Vamos mais uma?

Texto: Marina Quaresma
Ilustração: Lorenzo Gritti

Eram apenas dezoito horas. Em uma das ruazinhas da Vila Mariana me deparei com uma arquitetura que aludia a uma casa residencial, com dezenas de carros estacionados à porta. Fui entrando, em meio ao jogo, e percebi que eu era uma estranha ali - a tensão a cada lance era dividida com uma espécie de confraternização entre os presentes. Entre rodadas de bebidas e petiscos havia uma atenção focada no jogo. O tempo ia passando.

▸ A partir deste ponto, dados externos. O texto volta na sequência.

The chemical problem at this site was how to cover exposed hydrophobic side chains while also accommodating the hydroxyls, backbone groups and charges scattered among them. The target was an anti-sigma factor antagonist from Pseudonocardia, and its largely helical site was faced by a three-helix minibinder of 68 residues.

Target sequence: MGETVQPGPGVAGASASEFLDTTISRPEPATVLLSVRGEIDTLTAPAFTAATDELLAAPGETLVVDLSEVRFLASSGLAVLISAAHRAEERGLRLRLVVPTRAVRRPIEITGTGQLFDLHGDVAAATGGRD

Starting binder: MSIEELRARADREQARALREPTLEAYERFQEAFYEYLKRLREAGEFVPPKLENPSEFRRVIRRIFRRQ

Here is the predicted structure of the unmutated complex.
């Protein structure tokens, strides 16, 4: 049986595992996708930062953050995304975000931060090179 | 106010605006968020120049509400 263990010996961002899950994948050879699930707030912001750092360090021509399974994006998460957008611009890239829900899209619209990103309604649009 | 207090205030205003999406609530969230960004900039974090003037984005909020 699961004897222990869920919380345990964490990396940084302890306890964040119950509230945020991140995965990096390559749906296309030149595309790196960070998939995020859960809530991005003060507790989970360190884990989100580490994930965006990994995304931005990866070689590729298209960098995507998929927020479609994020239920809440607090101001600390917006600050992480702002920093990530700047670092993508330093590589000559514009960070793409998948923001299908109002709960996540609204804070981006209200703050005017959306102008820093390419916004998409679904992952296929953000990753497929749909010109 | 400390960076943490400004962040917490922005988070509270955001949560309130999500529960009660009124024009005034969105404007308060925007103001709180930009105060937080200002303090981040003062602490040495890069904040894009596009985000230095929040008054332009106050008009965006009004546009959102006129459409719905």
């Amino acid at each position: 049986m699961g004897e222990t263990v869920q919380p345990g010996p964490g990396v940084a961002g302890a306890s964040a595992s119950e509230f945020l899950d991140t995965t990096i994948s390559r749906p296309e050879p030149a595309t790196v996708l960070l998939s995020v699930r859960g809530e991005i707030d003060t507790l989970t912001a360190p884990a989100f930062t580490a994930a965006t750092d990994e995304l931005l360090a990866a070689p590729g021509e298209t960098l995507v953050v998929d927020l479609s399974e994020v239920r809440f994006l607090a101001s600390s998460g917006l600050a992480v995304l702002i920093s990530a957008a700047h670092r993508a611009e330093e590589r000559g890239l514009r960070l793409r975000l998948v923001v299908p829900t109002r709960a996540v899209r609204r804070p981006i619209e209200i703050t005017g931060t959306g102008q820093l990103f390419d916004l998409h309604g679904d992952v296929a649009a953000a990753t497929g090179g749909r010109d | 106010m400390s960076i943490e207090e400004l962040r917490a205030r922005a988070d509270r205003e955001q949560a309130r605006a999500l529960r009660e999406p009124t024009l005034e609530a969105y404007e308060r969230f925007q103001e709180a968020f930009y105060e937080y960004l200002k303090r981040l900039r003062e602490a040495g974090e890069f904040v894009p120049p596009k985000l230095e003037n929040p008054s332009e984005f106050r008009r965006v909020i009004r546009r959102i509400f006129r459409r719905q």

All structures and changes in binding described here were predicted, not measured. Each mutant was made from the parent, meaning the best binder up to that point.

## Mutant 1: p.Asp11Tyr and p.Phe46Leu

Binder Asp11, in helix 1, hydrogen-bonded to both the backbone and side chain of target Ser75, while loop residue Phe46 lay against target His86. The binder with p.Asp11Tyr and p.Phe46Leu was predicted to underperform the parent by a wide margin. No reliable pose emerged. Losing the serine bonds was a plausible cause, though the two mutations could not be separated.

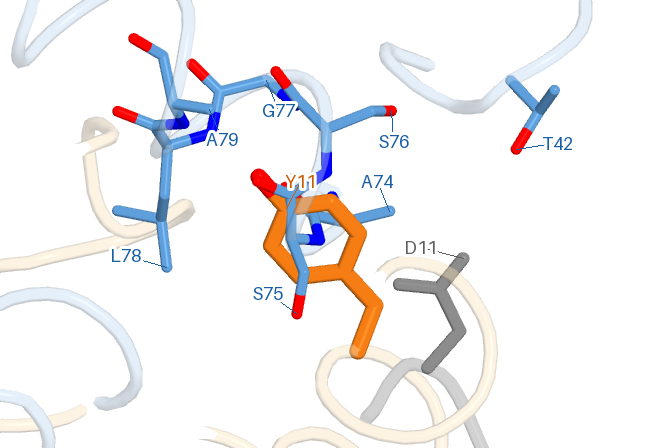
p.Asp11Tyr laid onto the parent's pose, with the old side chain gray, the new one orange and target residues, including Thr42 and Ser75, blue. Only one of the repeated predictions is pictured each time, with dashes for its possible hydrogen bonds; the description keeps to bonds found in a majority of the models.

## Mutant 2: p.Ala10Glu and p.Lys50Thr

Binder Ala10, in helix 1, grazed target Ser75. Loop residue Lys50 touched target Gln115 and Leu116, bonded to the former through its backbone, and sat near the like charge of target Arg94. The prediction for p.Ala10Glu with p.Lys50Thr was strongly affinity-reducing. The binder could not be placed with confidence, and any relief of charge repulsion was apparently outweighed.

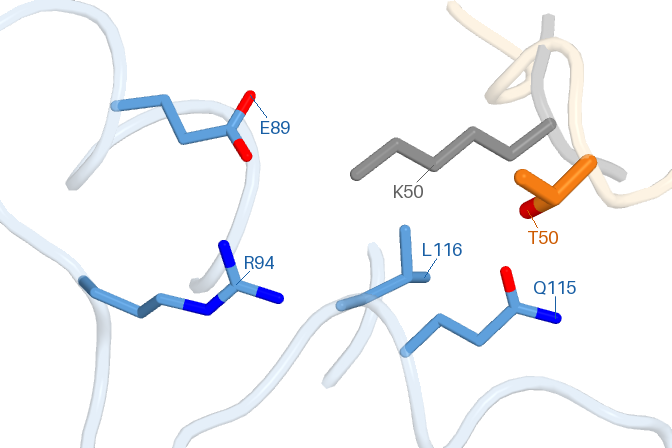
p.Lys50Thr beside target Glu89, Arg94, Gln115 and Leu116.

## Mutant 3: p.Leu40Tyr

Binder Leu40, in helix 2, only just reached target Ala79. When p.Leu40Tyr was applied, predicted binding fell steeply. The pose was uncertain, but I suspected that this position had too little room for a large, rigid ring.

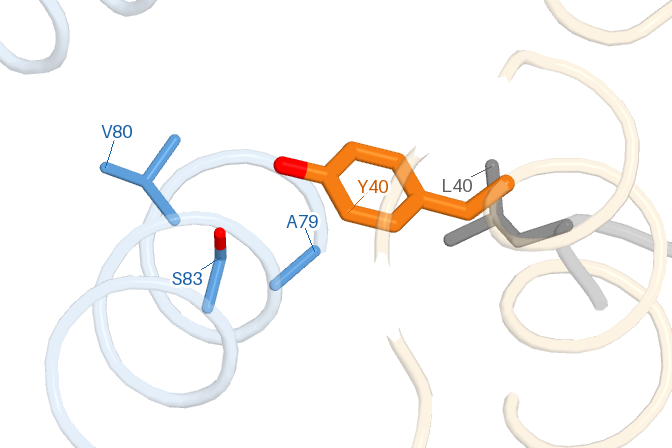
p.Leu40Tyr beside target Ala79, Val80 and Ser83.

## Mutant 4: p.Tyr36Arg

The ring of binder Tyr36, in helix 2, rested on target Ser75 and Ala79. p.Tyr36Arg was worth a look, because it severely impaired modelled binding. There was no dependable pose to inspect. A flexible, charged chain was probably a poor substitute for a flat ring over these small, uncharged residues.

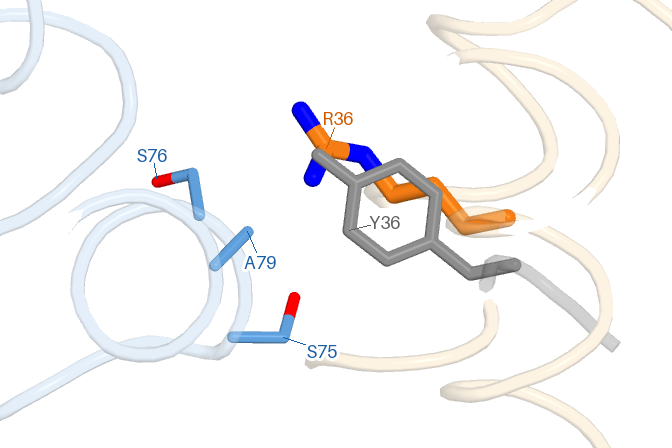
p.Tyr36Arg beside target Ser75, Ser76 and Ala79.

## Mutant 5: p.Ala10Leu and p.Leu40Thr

Uma, duas, três horas — não sei ao certo —, mas parecia que a patologia se revelava mais com o passar do tempo, não em todos, mas latente em alguns.

A ludopatia é a congruência e principal preocupação no debate sobre os jogos classificados como “de azar”. A discussão ao entorno dessa condição dá luz às questões de saúde pública e bem-estar social. O protagonismo sobre o quadro psiquiátrico no centro desse tema pretende discutir o indivíduo e sua relação com o ambiente da jogatina. Entre decretos, revogações e discussões, setenta anos se passaram e o debate sobre a legalidade dos jogos não parece estar perto do fim.

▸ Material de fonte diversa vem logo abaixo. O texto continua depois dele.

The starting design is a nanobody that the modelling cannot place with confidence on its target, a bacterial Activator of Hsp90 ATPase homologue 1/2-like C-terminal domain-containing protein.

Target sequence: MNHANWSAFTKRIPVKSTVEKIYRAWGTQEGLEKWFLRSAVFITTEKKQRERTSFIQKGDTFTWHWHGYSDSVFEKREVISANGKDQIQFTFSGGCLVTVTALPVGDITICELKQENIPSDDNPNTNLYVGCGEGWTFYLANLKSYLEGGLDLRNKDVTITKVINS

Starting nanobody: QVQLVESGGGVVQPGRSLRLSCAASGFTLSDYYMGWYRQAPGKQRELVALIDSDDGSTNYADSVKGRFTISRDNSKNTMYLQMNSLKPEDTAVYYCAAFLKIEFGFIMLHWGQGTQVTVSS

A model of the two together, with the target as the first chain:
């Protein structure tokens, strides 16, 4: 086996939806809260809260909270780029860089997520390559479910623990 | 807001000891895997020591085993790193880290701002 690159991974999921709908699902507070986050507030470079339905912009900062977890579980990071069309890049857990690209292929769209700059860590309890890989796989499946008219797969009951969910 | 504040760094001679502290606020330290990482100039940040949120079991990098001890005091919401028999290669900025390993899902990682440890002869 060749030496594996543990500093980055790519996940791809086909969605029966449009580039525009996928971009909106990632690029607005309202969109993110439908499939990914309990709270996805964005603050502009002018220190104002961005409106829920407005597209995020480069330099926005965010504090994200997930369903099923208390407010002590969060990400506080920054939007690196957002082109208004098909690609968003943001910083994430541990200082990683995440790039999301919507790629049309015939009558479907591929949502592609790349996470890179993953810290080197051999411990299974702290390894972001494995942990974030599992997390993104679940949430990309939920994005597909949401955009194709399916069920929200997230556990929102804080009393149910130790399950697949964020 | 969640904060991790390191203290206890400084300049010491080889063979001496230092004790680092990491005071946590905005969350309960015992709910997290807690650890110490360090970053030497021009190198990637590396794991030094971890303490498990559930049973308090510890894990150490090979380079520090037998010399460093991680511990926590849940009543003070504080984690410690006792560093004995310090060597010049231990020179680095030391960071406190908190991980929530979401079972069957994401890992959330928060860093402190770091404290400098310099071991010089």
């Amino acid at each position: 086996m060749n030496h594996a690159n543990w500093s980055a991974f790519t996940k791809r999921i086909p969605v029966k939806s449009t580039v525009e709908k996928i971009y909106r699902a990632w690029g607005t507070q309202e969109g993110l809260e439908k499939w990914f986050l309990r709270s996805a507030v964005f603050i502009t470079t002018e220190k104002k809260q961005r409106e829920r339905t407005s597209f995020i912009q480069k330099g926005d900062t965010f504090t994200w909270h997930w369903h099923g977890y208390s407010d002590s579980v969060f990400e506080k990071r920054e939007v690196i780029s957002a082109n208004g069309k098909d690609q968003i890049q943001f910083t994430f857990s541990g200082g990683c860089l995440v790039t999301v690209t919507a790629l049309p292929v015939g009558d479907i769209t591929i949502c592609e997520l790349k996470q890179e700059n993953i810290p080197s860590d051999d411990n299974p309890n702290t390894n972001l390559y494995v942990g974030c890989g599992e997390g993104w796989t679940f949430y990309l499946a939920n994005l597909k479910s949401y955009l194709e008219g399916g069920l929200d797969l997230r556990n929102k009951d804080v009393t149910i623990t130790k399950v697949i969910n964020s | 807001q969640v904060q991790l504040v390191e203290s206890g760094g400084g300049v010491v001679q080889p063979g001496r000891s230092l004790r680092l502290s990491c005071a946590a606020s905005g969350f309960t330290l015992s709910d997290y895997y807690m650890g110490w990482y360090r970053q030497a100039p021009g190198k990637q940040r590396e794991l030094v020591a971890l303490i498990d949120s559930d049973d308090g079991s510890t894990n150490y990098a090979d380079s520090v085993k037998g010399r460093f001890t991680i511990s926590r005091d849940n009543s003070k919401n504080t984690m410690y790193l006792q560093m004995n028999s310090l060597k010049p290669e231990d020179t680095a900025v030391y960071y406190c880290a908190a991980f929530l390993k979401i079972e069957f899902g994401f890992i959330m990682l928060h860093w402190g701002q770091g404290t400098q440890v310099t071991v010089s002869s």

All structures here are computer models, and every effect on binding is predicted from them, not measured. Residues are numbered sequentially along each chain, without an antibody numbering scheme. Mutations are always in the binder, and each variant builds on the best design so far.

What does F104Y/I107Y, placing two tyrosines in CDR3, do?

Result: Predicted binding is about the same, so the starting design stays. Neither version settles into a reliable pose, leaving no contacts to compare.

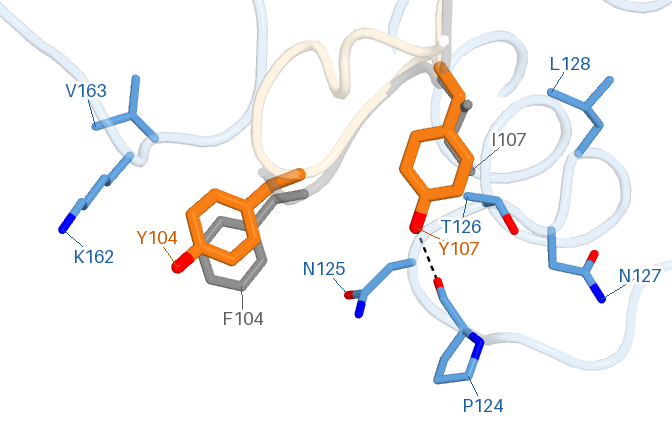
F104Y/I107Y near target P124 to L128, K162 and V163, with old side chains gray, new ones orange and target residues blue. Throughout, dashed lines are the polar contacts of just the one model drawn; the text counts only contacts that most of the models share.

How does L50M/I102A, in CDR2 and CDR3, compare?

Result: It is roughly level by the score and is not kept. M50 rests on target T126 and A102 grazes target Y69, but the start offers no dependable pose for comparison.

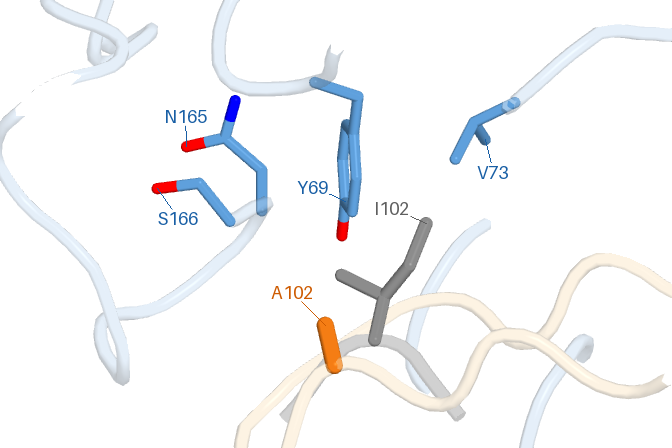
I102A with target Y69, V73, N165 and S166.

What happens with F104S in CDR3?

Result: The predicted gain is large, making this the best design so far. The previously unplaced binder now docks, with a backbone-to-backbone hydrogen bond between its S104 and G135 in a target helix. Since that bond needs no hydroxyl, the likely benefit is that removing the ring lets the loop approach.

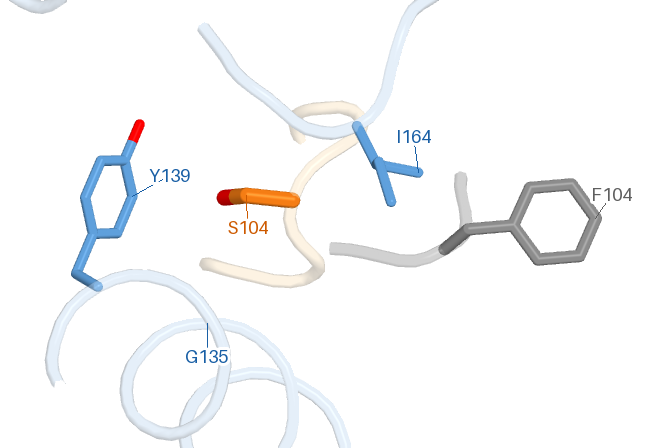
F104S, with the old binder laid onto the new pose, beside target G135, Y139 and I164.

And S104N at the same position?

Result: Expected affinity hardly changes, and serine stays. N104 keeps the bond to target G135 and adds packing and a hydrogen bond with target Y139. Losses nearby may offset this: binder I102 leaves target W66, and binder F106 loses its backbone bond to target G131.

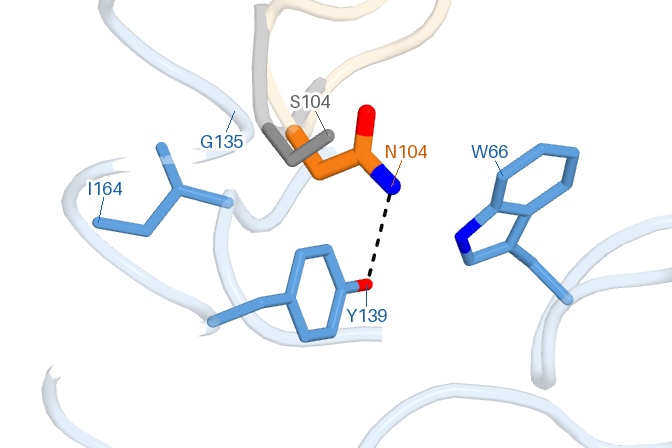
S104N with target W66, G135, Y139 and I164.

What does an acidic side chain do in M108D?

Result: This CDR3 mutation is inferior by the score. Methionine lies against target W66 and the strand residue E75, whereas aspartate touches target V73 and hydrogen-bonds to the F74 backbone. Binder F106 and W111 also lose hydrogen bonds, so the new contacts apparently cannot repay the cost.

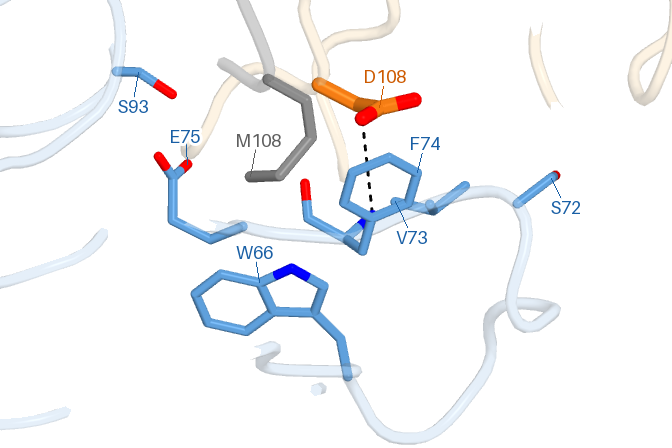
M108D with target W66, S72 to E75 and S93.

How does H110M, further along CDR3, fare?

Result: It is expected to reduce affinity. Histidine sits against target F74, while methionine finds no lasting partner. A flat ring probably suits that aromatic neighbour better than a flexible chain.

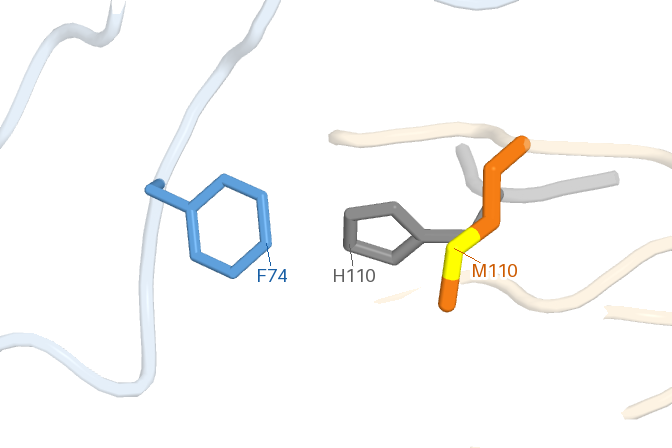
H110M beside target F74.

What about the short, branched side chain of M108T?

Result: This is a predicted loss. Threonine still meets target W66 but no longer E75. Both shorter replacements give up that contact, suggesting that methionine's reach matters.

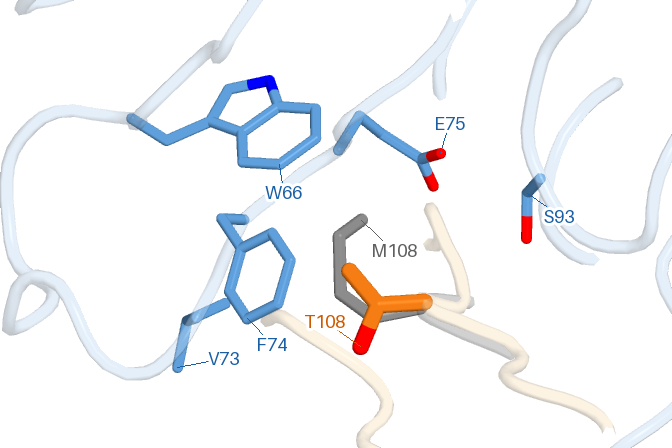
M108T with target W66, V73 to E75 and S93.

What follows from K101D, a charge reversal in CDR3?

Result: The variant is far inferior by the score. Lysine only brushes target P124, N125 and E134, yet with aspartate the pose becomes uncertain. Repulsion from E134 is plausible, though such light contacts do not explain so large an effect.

De início, busquei penetrar nesse universo na tentativa de exprimir o maior número de experiências que resultassem em um esclarecimento sobre os jogos patológicos — nova nomenclatura para a ludopatia. Em conversa com o psiquiatra Rafael Gois, doutor da UNIFESP (Escola Paulista de Medicina), ele afirmou que é preciso enxergar a doença a partir de um resultado multifatorial que mescla o quadro orgânico com os fatores ambientais. Desse modo é preciso pensar no jogador como “um ser complexo em constante interação com o meio”.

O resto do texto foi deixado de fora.